The East Office Tower of Great World houses the Embassy of Kazakhstan on the 9th floor of the building.

==History==
Great World City was completed in October 1997 as a redevelopment of the former Great World Amusement Park. When it first opened, it had an OG department store (closed in 2003), a Golden Village cinema, a Food Junction food court, a Cold Storage supermarket and more than 130 specialty shops. The Golden Village cinema was the first to include a short-lived IMAX hall and Singapore's first premium cinema concept, Gold Class.

===Renovation===
In 2018, the mall underwent its first major renovation works in preparation for the opening of Great World MRT station and new developments in the vicinity, which were completed and officially reopened in late 2020. The renovation works include reconfiguring the interior layout, such as having "dual level retail pods" in one of its atriums, and widening the walkways to improve accessibility.
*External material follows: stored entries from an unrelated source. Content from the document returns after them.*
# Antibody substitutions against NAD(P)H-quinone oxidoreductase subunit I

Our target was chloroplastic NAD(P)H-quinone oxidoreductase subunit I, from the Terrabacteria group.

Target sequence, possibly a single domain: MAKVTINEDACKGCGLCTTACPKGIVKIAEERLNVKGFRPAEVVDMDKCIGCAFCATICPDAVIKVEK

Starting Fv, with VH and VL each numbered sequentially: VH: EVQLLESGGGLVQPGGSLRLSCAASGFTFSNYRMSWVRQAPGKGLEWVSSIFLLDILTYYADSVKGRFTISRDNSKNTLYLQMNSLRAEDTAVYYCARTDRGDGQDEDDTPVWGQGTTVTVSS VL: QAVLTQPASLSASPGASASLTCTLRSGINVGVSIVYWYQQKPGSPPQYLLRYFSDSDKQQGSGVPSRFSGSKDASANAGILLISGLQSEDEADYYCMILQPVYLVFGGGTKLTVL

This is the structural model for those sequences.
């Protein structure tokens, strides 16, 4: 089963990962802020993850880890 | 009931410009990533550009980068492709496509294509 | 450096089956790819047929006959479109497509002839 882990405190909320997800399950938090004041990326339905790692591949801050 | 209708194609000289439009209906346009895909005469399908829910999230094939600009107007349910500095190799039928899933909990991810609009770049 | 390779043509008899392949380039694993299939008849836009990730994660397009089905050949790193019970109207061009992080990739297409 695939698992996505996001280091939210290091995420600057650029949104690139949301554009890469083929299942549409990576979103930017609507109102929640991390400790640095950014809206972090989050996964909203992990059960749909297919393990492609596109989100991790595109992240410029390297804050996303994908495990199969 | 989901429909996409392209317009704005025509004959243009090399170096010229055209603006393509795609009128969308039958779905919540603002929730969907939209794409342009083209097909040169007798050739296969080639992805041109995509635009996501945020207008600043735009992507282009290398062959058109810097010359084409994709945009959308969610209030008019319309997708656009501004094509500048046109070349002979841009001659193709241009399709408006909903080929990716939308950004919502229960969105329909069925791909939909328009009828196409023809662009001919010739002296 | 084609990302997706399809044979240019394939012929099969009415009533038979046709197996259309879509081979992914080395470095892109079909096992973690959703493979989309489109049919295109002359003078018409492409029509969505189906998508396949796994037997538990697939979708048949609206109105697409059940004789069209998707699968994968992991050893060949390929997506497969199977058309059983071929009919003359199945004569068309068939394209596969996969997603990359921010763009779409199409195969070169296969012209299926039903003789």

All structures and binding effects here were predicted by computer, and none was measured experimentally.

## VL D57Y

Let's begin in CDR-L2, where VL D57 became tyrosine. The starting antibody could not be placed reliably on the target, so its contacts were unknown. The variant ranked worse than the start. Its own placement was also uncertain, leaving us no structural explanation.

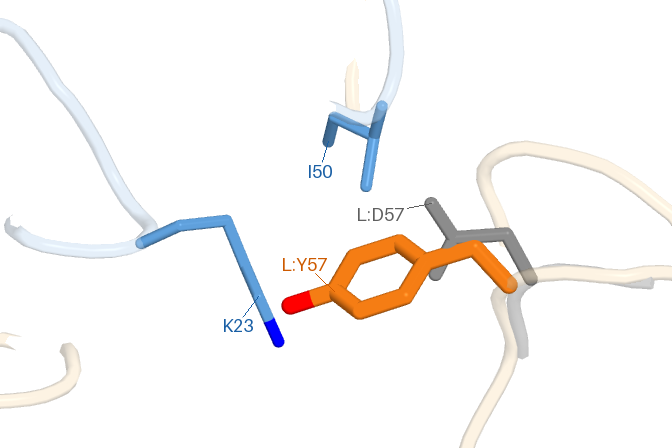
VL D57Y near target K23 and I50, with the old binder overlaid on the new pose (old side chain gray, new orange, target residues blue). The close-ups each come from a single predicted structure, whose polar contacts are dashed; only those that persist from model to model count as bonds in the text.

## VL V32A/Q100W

Food Junction was relocated to Level 3, taking up a portion of Amazonia's former space. Amazonia, an indoor playground for kids, also revamped during this period and reopened in Dec 2019. Japanese supermarket chain Meidi-Ya opened in Basement 2, to complement the existing Cold Storage supermarket in 2019. The mall remained open throughout the renovation works. Rubi Shoes opened in April 2019 at Great World and was closed down in November 2021 due to poor sales, being replaced by Cotton On Body temporarily and Bath & Body Works.

Great World MRT station opened on 13 November 2022, giving the mall close access to an MRT station.